Verified · 2026-07-06

§ 01Controlled-substance registration

Your controlled-substance authority in California rests on two credentials you already hold: your California veterinary license and your federal DEA registration. State law ties prescribing authority directly to the professional license — HSC 11150 names the veterinarian among the licensed practitioners who may write or issue a controlled-substance prescription 1. Beyond that license and the DEA registration, California's controlled-substances law (Division 10 of the Health & Safety Code) imposes no separate state controlled-substance registration on veterinarians, so there is no second "state CS license" to apply for. (That is a verified absence — no Division 10 statute creates such a registration — not an express statement of HSC 11150.)

Your premises must be registered with the Veterinary Medical Board (VMB). Every veterinary premises in California must hold a VMB certificate of registration, and "premises" expressly includes a building, kennel, mobile unit, or vehicle 2. This premises registration is separate from — and in addition to — the DEA registration your practice holds for each location. It is nontransferable, and if the owner or operator changes you must notify the VMB within 30 days 2.

Written controlled-substance prescriptions to a pharmacy must be on a California security prescription form. When you send a controlled-substance prescription out to be filled by a pharmacy (rather than dispensing in-house), it must be written on a serialized, tamper-resistant "California Security Prescription" form from a state-approved security printer, preprinted with your name, license number, and DEA registration number 3. In-office dispensing from your own stock does not use these forms.

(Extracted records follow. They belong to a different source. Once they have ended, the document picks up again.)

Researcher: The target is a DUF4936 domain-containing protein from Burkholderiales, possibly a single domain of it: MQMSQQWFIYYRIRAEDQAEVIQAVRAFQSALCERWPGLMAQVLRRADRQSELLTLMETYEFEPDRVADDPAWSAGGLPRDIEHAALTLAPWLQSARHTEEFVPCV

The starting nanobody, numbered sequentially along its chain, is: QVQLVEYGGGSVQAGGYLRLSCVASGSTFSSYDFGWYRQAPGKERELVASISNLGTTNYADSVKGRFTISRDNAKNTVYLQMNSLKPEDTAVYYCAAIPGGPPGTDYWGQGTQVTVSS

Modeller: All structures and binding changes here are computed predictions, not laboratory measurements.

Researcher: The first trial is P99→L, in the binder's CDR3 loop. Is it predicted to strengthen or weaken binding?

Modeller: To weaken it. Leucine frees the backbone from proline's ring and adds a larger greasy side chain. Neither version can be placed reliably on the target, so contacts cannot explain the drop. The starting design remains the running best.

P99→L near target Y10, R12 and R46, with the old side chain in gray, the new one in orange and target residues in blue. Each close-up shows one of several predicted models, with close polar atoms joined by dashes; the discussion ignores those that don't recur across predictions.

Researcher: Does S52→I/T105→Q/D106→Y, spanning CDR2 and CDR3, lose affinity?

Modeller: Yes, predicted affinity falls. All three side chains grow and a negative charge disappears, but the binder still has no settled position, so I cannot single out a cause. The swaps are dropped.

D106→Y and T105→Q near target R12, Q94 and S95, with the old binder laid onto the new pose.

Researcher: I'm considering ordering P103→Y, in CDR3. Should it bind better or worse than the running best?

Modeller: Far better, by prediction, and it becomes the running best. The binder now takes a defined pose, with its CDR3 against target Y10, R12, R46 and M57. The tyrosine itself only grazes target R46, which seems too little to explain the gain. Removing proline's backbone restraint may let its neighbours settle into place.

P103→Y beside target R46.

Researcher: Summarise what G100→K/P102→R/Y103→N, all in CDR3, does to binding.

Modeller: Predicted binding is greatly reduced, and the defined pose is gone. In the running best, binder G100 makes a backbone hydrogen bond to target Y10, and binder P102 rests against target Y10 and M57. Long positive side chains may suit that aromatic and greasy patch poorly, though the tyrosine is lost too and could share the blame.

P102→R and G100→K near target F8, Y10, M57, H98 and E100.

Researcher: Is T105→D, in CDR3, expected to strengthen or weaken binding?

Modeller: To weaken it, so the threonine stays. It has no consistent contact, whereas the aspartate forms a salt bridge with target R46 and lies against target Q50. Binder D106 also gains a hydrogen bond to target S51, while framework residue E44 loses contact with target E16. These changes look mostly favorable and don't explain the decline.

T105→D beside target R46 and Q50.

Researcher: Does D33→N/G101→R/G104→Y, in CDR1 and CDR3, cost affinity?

Veterinarians are exempt from California's mandatory e-prescribing law. California requires most prescribers to issue prescriptions electronically, but prescriptions "issued by a veterinarian" are exempt 4. You may continue to issue written, oral, or faxed prescriptions.

§ 02Prescription monitoring program (PDMP)

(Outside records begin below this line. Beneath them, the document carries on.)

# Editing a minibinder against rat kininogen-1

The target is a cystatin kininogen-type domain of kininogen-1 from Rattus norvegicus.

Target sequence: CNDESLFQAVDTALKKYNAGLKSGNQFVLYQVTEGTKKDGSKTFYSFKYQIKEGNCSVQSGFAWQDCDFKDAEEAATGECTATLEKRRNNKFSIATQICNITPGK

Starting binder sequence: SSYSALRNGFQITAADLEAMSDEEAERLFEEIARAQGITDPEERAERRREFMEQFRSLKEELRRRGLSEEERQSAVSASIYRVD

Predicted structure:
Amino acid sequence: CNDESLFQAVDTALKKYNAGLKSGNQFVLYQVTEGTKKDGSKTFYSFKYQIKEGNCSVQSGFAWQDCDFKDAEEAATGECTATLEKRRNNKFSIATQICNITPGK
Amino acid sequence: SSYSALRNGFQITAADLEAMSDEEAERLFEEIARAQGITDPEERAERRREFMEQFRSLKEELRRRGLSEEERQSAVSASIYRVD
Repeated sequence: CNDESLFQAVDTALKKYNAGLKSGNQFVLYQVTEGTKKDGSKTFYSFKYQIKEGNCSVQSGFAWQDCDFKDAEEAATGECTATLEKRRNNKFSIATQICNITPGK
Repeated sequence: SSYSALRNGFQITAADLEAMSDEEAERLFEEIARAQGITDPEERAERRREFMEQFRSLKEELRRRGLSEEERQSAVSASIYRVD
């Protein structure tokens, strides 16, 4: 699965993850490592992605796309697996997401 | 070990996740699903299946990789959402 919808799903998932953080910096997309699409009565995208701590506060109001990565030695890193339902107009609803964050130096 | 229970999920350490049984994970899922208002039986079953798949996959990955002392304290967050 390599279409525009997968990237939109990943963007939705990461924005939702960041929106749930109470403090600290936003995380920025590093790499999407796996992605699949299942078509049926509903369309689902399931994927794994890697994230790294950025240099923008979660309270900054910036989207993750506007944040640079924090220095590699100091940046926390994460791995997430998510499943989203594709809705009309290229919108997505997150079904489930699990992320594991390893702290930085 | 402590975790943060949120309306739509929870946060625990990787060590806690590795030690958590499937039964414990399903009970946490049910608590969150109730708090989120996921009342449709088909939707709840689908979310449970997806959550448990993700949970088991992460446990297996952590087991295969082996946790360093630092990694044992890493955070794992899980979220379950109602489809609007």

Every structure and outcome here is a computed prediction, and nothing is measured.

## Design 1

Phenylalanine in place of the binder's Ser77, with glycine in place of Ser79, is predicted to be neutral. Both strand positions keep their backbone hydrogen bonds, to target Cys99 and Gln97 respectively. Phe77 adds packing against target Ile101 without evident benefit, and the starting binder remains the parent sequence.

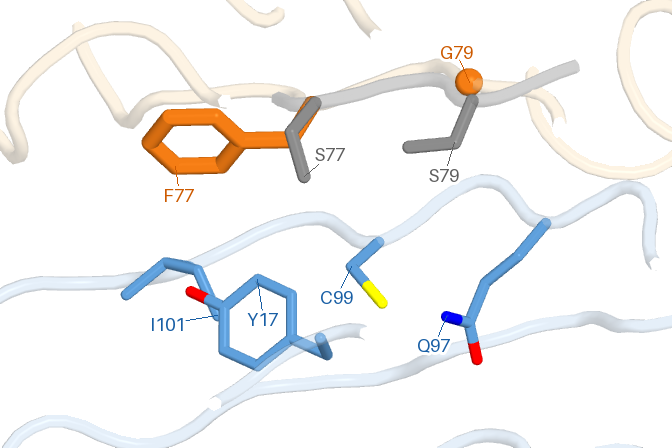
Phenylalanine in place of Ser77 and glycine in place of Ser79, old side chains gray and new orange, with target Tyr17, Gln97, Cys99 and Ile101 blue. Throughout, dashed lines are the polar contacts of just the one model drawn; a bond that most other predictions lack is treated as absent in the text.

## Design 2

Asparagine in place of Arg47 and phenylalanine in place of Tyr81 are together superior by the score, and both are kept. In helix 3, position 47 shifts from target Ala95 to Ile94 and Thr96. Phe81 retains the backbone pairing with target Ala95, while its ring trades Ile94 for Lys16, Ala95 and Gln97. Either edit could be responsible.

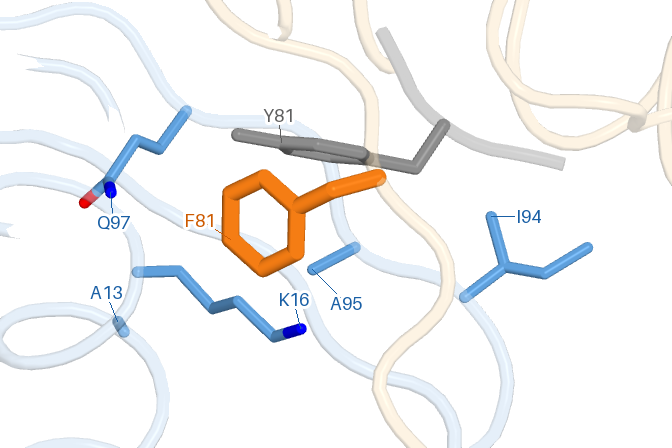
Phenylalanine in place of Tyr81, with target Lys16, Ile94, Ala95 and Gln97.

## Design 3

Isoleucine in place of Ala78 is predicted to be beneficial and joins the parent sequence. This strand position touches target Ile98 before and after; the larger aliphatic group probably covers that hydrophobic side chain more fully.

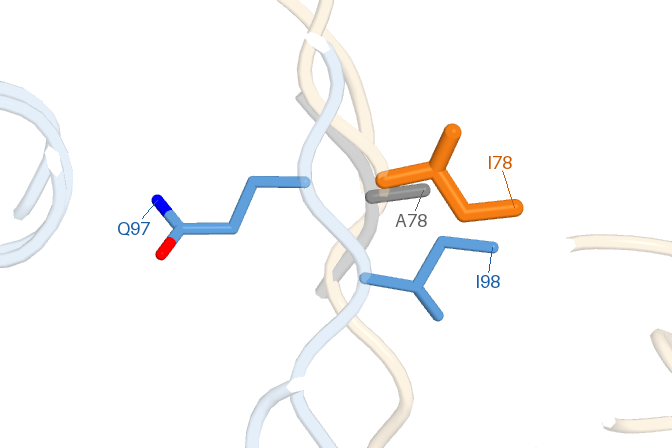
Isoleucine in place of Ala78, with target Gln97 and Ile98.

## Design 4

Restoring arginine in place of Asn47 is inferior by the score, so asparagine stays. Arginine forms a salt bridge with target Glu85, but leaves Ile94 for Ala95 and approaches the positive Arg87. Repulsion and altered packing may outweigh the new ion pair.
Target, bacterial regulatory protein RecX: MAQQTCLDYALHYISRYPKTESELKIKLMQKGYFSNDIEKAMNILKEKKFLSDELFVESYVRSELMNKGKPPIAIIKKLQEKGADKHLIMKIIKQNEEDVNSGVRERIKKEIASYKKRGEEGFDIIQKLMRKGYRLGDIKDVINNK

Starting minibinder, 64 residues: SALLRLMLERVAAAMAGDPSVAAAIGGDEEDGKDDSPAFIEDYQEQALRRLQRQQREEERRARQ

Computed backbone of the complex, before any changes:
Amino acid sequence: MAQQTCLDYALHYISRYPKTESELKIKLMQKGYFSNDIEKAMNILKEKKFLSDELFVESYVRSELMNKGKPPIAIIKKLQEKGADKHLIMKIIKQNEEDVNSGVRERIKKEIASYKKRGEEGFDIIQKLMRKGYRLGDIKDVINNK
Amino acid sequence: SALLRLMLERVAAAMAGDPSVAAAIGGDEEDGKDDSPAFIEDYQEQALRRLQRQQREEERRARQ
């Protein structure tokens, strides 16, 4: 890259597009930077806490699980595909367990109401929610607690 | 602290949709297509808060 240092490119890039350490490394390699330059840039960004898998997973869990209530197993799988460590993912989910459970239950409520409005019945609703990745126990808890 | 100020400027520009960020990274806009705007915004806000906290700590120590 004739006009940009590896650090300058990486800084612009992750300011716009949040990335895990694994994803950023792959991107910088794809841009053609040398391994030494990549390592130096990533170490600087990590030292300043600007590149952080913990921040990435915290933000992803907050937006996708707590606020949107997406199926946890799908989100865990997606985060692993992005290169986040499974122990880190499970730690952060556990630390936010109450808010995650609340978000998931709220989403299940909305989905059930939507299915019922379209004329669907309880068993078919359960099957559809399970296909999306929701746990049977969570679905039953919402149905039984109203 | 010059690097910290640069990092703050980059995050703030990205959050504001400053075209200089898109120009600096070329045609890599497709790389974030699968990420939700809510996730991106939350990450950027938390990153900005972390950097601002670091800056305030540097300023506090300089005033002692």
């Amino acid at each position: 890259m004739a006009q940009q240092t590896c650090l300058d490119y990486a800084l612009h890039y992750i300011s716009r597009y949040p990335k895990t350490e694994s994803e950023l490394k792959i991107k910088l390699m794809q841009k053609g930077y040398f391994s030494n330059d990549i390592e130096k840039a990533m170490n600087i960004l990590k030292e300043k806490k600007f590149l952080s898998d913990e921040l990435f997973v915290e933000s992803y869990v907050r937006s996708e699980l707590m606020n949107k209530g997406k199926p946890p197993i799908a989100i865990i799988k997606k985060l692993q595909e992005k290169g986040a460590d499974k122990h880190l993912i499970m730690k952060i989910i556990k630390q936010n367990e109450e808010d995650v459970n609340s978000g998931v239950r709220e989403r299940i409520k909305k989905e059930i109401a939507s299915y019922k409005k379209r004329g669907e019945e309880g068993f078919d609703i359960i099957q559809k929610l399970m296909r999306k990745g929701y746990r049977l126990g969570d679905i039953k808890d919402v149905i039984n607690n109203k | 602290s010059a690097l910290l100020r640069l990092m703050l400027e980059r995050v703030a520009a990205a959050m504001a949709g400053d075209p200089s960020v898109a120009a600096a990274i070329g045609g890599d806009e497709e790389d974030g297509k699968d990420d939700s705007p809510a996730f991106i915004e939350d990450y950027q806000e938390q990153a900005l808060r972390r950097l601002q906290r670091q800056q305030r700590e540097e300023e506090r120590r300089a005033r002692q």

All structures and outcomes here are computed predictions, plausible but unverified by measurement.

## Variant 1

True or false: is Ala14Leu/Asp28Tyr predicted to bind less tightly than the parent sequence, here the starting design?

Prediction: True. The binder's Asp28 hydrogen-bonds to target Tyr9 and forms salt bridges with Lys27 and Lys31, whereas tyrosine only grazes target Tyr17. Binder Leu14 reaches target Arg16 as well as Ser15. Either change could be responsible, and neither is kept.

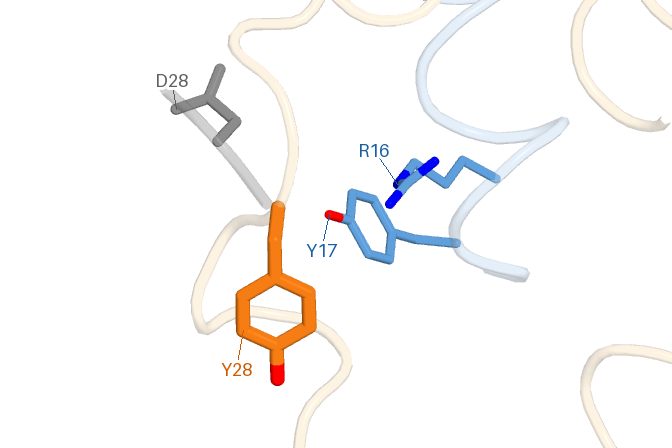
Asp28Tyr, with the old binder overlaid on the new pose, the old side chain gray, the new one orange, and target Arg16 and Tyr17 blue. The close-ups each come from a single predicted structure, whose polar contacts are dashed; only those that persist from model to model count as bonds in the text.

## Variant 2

California's prescription drug monitoring program is CURES (Controlled Substance Utilization Review and Evaluation System), run by the California Department of Justice. The veterinary carve-outs are specific — one duty is waived, but two apply to you.

You must register with CURES. Any practitioner authorized to prescribe, order, administer, furnish, or dispense Schedule II–V controlled substances must, upon receiving a DEA registration, apply to the Department of Justice for CURES access 5. This registration is mandatory for a DEA-registered veterinarian; it is not optional.

You must report what you dispense — within seven days. For each Schedule II–V controlled substance you dispense from your own stock, your practice is a "dispenser" and must report the dispensing to CURES. Pharmacies and other dispensers have one working day; veterinarians are given a longer window — no more than seven days after the date the controlled substance is dispensed 6. Controlled-substance prescriptions you send to an outside pharmacy are reported by that pharmacy, not by you 7.

You are exempt from the duty to consult (query) CURES. California requires most prescribers to review a patient's CURES history before prescribing and every six months thereafter. That consultation duty "does not apply to veterinarians or pharmacists" 8. You are not required to run a CURES query before prescribing.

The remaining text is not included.